Sangakkara survived a real scare 10 minutes before the break, successfully reviewing a Nigel Llong decision that had seen him given out to a shooting Shane Watson delivery angled in from around the wicket.
Later the same over, Samaraweera also had a close shave, the right-hander gloving a short ball down leg side and only just getting it past a diving Matthew Wade and to the fence at fine leg.
Having injured his hamstring batting on day four, Clarke took the field from the outset, rooted to his place at first slip and no doubt hoping for an early breakthrough to give the home side much-needed momentum.
But as rumour swirled regarding the emergence of ball-tampering allegations against Australian players earlier in the match, the home side's bowlers struggled to beat the broad blades being wielded by Sangakkara and Mahela Jayawardene (19).
The veteran pair, boasting 248 Test matches and more than 20,000 runs between them, stood defiant throughout the first hour of play and were looking increasingly well set on a wearing pitch as the session progressed.

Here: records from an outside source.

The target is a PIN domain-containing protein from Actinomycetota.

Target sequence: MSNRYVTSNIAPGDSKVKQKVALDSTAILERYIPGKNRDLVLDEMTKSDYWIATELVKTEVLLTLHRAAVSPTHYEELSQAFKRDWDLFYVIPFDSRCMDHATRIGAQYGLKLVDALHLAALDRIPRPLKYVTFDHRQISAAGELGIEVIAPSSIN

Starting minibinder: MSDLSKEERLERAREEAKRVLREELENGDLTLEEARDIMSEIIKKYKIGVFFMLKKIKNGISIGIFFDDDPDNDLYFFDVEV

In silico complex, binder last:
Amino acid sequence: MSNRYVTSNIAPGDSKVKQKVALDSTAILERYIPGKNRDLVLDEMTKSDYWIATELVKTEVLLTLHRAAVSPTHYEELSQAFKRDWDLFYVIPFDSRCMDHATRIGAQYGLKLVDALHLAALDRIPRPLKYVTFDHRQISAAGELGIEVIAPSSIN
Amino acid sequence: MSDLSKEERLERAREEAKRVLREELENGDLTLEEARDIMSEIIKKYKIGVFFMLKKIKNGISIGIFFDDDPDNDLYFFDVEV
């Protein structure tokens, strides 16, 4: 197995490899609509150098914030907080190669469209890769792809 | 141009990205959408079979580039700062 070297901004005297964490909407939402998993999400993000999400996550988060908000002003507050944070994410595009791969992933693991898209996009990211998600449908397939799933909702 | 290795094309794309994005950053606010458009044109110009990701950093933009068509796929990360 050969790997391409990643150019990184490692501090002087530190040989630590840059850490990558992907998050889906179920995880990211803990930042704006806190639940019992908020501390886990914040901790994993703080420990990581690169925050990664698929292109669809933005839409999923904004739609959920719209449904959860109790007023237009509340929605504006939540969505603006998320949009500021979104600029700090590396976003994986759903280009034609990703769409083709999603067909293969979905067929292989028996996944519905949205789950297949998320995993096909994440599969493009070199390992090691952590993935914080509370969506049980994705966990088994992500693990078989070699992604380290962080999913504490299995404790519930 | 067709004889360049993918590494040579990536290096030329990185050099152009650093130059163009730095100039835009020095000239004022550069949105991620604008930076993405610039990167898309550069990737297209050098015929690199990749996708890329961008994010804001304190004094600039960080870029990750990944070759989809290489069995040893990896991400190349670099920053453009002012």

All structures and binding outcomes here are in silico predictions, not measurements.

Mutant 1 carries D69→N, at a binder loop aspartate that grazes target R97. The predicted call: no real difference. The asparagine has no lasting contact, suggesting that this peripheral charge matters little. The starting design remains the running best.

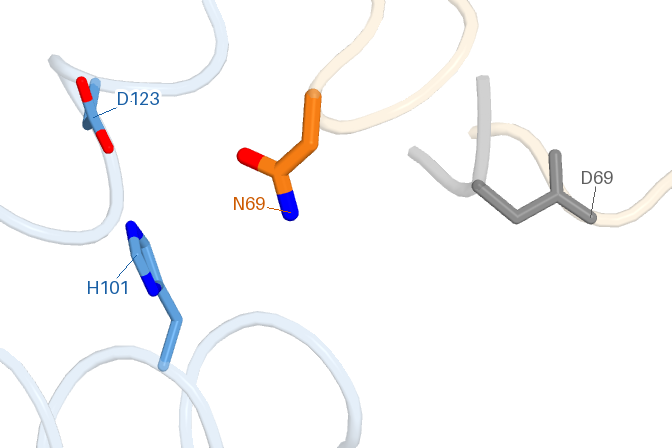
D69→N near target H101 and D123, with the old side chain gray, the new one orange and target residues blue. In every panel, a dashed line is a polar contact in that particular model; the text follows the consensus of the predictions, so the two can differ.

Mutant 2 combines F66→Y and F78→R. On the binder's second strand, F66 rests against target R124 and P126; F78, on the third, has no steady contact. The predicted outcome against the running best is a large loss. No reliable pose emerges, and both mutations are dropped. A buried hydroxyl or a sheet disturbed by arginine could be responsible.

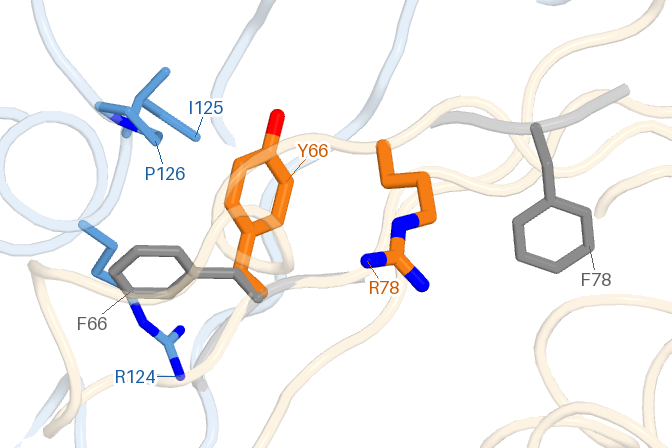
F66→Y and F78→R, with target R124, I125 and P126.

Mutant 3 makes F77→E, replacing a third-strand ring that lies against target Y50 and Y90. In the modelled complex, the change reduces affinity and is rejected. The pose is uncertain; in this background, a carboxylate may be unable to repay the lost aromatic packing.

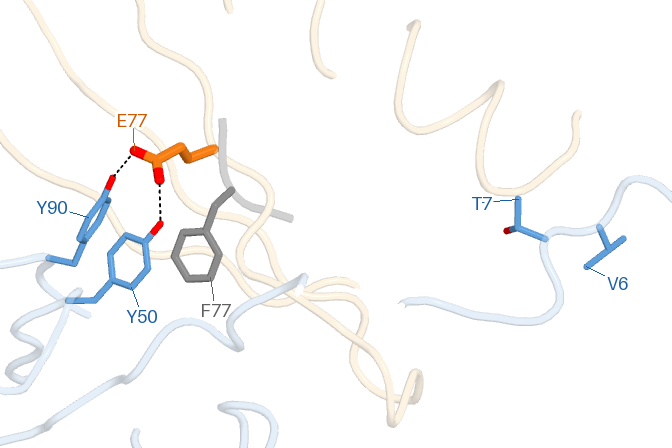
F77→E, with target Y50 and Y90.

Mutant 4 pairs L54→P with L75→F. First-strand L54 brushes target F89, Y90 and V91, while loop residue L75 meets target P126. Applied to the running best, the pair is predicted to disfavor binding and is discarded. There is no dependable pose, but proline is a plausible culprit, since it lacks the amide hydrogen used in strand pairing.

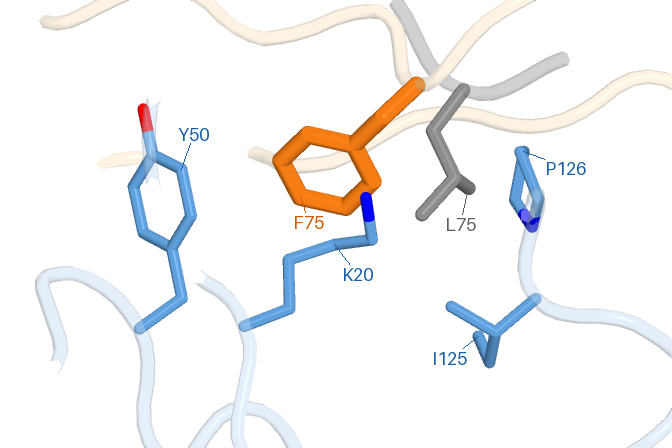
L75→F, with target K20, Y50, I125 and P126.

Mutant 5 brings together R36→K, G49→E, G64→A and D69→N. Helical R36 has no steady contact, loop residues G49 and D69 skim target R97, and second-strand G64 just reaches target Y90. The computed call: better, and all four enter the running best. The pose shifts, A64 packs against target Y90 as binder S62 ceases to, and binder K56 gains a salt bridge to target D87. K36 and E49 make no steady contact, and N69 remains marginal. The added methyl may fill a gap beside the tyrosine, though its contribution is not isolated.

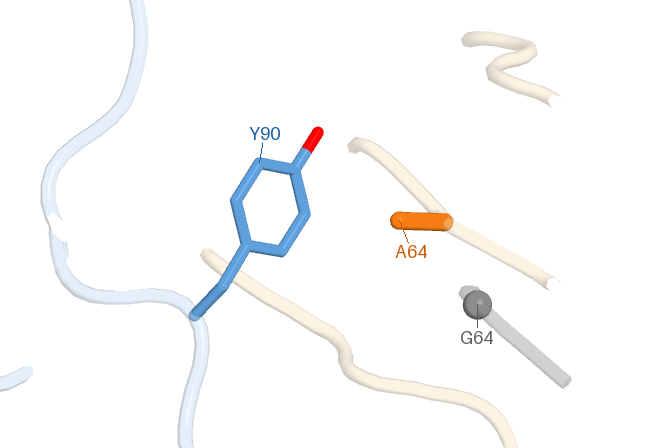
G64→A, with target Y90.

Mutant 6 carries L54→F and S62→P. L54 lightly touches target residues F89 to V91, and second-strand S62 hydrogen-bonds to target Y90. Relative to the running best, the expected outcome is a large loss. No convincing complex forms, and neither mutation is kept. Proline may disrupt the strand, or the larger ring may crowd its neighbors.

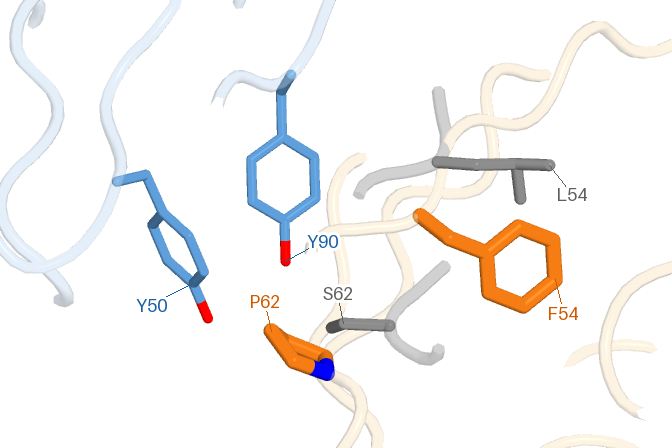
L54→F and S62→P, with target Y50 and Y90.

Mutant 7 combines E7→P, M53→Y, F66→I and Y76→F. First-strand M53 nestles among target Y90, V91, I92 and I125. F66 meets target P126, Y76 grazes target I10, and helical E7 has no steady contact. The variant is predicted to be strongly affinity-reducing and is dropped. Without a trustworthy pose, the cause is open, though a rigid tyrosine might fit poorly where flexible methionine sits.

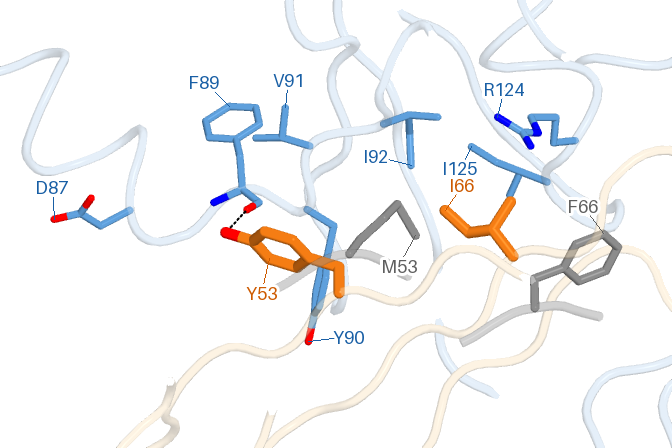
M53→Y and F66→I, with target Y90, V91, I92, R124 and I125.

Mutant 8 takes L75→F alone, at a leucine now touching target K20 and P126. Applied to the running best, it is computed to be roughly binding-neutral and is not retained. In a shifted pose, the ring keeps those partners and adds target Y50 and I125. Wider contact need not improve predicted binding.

But it was the brave Siddle that came to his nation's aid yet again, tempting Jayawardene into an open-bladed prod outside off stump that travelled low to Clarke's right at first slip and was duly pouched by the hamstrung captain.
Jayawardene had taken 24 deliveries to open his account late on day four and continued in circumspect fashion on Tuesday, occupying for 77 balls before falling prey to Siddle's probing line and length.
As the skipper trudged back to the pavilion, he was replaced by another experienced campaigner in Samaraweera, but the 36-year-old right-hander looked decidedly less comfortable than his captain during a close inspection from Mitchell Starc.
The tall left-arm quick was a tricky proposition from around the wicket at Blundstone Arena's Church Street end, angling the ball in and shaping it towards slip to twice beat Samaraweera's outside edge by a whisker.
Off-spinner Nathan Lyon trundled away at the Southern End and despite getting the odd delivery to pop and spin, couldn't buy a breakthrough.
Clarke also tried the part-time leg-breaks of David Warner in a sign the Australian front-liners were in need of a break given the absence of injured paceman Ben Hilfenhaus.
Australia will have the option to take the new ball 10 overs after the break and the hour after lunch appears likely to reveal more about the likely outcome in this increasingly gripping encounter.